** Excerpted records follows **

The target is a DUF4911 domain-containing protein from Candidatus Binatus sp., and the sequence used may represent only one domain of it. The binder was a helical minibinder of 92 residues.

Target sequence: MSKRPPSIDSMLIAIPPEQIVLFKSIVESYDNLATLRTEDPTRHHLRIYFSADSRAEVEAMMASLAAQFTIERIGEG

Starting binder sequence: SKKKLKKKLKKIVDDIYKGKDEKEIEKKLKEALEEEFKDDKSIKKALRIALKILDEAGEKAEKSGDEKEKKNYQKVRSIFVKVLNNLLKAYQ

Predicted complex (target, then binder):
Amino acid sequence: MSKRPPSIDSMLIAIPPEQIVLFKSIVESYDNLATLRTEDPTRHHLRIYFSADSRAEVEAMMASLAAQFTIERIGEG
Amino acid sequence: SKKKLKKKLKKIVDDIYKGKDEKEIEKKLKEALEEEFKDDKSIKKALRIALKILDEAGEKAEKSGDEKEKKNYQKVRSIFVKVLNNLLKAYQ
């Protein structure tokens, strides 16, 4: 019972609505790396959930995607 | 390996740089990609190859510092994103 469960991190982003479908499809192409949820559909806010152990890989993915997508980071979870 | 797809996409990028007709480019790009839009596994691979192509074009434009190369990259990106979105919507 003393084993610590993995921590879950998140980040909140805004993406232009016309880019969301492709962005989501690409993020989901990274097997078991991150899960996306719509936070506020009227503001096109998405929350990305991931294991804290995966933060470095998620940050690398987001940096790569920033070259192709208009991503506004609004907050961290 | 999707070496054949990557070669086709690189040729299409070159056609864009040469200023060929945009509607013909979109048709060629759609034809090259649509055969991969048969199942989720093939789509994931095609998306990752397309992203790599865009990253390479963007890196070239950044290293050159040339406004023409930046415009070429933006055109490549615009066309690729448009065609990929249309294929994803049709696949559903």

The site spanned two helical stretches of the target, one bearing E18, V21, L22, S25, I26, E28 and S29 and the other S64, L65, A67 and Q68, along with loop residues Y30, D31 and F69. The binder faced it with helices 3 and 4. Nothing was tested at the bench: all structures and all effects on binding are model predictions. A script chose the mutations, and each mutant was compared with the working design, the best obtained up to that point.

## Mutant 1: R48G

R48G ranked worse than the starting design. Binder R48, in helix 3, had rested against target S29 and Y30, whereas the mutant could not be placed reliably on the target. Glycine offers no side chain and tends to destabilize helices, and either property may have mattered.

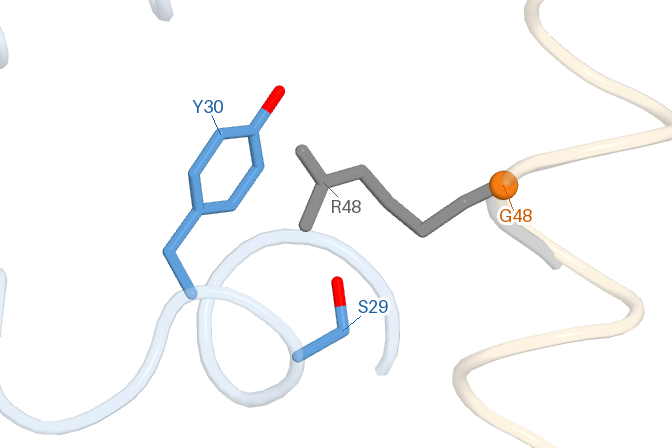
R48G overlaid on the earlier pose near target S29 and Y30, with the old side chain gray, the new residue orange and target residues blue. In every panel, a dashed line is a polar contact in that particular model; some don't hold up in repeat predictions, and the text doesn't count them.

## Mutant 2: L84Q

** End of Excerpted records **
** Excerpted records follows **

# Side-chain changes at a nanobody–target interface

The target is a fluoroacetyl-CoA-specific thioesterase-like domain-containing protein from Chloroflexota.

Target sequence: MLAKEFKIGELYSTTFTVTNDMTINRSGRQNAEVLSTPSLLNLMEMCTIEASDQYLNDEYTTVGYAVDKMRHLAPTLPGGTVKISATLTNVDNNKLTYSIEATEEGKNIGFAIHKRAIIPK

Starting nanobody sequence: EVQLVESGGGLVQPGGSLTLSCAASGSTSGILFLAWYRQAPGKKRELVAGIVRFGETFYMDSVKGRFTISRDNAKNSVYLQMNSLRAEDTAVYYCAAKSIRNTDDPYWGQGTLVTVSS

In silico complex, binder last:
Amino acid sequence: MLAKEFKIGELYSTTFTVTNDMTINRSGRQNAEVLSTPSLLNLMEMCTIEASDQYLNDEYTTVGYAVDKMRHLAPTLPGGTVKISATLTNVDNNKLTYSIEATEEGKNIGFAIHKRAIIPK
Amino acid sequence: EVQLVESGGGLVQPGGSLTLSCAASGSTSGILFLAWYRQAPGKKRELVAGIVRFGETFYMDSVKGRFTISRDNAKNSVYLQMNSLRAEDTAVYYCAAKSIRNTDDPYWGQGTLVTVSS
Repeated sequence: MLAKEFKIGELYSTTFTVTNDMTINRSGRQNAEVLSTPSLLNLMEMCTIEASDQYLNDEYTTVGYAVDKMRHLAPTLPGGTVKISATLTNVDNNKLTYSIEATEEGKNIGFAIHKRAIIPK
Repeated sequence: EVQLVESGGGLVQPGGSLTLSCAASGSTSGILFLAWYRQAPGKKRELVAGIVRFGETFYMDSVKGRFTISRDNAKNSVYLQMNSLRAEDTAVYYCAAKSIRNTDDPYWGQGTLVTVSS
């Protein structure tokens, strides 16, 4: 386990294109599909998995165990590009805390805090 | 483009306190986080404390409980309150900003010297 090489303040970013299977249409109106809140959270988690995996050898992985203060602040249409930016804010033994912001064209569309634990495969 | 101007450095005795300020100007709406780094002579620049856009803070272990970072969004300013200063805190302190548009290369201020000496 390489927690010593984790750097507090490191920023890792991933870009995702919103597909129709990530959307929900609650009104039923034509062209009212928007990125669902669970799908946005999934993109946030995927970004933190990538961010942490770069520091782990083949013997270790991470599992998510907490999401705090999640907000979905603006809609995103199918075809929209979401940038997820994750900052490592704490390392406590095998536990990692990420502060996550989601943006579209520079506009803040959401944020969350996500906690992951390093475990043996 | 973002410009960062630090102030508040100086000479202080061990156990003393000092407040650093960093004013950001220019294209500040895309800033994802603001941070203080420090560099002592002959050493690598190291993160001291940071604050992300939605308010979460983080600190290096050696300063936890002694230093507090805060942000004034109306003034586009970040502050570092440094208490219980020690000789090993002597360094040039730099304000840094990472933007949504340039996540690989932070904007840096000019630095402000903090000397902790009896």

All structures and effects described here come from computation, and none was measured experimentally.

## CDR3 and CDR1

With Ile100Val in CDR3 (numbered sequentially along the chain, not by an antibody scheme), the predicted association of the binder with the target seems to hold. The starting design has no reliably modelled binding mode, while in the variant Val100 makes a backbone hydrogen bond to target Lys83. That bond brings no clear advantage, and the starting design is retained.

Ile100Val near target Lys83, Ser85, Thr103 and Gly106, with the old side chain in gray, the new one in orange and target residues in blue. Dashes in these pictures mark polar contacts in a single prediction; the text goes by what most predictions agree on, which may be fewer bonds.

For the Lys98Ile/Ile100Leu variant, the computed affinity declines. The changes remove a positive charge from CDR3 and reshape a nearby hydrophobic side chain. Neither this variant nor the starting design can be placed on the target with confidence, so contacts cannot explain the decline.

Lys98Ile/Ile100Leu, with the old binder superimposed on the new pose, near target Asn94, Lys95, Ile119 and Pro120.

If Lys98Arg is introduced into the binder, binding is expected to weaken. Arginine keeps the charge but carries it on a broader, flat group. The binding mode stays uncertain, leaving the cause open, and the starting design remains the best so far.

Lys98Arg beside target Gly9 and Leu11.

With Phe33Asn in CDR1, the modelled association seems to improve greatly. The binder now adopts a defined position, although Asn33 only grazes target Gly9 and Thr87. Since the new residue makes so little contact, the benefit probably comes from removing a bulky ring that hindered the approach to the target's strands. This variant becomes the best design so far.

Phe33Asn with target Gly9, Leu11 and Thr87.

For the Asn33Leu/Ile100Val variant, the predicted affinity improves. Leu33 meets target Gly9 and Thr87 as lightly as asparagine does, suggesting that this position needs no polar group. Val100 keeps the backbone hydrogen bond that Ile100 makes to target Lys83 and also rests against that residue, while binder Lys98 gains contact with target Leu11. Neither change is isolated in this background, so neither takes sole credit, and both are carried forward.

** End of Excerpted records **

*Goal of the exercise*: Return the span of lines in the data above that opens at the line with "Ile100Val near target" and closes at the line with "For the Asn33Leu/Ile100Val", exactly, ends included, nothing else.

*Result*:
Ile100Val near target Lys83, Ser85, Thr103 and Gly106, with the old side chain in gray, the new one in orange and target residues in blue. Dashes in these pictures mark polar contacts in a single prediction; the text goes by what most predictions agree on, which may be fewer bonds.

For the Lys98Ile/Ile100Leu variant, the computed affinity declines. The changes remove a positive charge from CDR3 and reshape a nearby hydrophobic side chain. Neither this variant nor the starting design can be placed on the target with confidence, so contacts cannot explain the decline.

Lys98Ile/Ile100Leu, with the old binder superimposed on the new pose, near target Asn94, Lys95, Ile119 and Pro120.

If Lys98Arg is introduced into the binder, binding is expected to weaken. Arginine keeps the charge but carries it on a broader, flat group. The binding mode stays uncertain, leaving the cause open, and the starting design remains the best so far.

Lys98Arg beside target Gly9 and Leu11.

With Phe33Asn in CDR1, the modelled association seems to improve greatly. The binder now adopts a defined position, although Asn33 only grazes target Gly9 and Thr87. Since the new residue makes so little contact, the benefit probably comes from removing a bulky ring that hindered the approach to the target's strands. This variant becomes the best design so far.

Phe33Asn with target Gly9, Leu11 and Thr87.

For the Asn33Leu/Ile100Val variant, the predicted affinity improves. Leu33 meets target Gly9 and Thr87 as lightly as asparagine does, suggesting that this position needs no polar group. Val100 keeps the backbone hydrogen bond that Ile100 makes to target Lys83 and also rests against that residue, while binder Lys98 gains contact with target Leu11. Neither change is isolated in this background, so neither takes sole credit, and both are carried forward.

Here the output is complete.